DIRECTIONS FOR THIS TASK » Search the data for "against". Each line containing it is to be copied.

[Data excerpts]

━━━━━━━━━━━━━━━━

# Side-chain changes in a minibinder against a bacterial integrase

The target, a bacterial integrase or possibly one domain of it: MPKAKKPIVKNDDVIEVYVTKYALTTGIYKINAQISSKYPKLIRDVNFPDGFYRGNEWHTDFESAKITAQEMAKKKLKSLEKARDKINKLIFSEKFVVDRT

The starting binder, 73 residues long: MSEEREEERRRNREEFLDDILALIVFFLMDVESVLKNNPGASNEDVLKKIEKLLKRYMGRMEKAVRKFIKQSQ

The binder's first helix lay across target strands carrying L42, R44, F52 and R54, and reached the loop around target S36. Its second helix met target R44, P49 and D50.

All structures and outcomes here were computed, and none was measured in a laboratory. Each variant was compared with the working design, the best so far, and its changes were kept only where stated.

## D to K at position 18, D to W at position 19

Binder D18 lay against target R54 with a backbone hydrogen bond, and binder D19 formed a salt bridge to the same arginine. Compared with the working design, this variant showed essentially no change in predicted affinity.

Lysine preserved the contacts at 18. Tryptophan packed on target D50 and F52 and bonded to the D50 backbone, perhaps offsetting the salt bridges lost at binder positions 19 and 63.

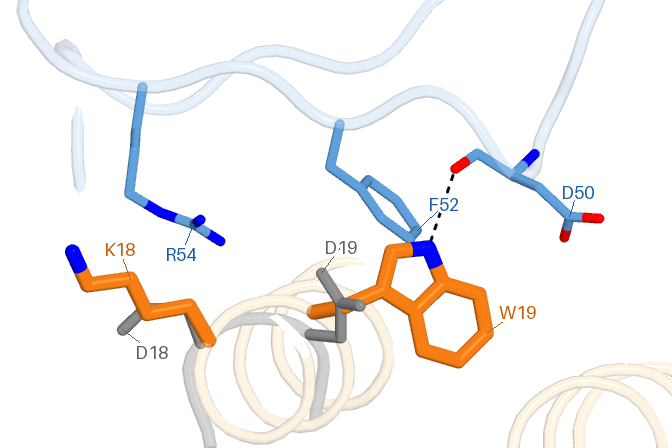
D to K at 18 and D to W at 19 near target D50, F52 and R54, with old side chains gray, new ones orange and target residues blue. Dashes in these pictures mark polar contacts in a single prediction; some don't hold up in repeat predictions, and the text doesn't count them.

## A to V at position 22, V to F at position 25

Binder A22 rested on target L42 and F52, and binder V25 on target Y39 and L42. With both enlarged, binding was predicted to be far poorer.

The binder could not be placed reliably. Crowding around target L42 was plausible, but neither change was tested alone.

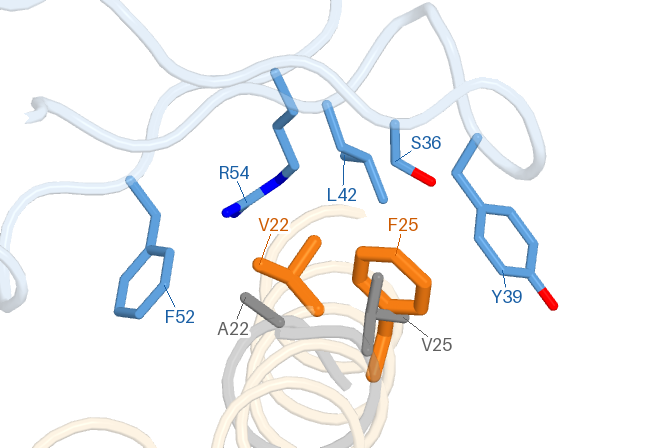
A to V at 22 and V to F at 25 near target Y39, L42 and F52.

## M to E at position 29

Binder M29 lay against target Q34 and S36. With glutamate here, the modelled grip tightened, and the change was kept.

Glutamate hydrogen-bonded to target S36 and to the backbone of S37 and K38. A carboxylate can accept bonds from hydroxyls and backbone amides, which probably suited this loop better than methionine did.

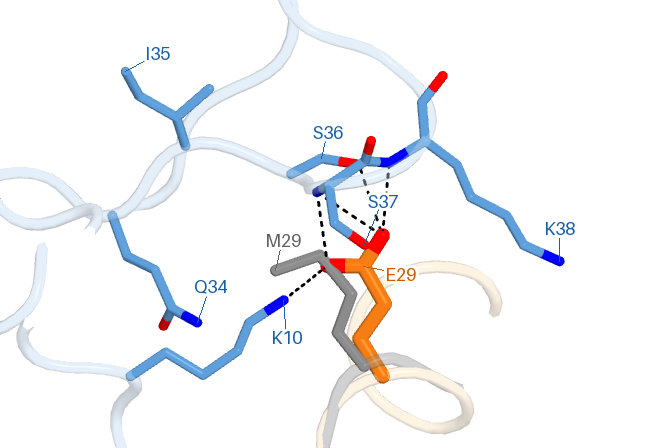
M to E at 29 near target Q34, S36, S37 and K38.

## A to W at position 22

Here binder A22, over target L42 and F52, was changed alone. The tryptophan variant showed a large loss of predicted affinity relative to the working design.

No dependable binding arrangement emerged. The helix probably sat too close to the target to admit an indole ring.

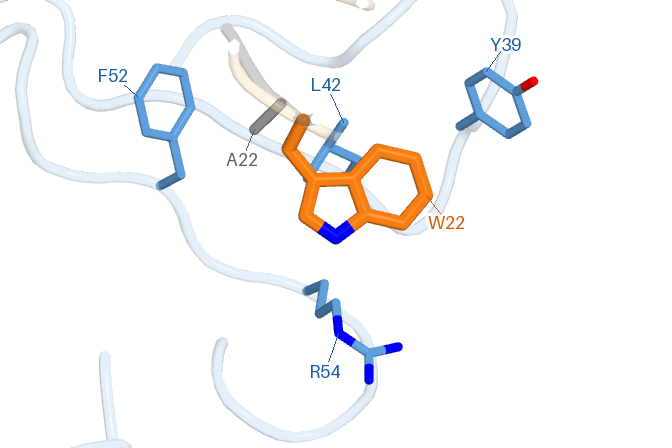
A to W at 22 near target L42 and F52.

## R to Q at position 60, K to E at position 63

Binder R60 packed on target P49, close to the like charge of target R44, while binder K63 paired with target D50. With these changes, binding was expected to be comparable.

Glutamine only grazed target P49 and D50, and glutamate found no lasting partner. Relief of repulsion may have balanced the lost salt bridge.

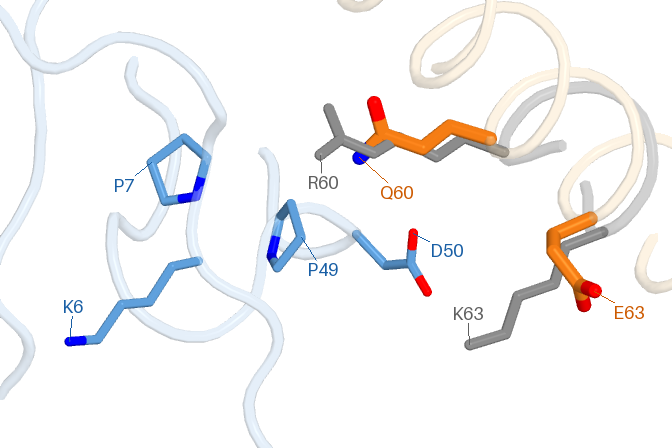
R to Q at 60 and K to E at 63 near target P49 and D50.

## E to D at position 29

━━━━━━━━━━━━━━━━

TASK SOLUTION »
# Side-chain changes in a minibinder against a bacterial integrase
Binder D18 lay against target R54 with a backbone hydrogen bond, and binder D19 formed a salt bridge to the same arginine. Compared with the working design, this variant showed essentially no change in predicted affinity.
Binder M29 lay against target Q34 and S36. With glutamate here, the modelled grip tightened, and the change was kept.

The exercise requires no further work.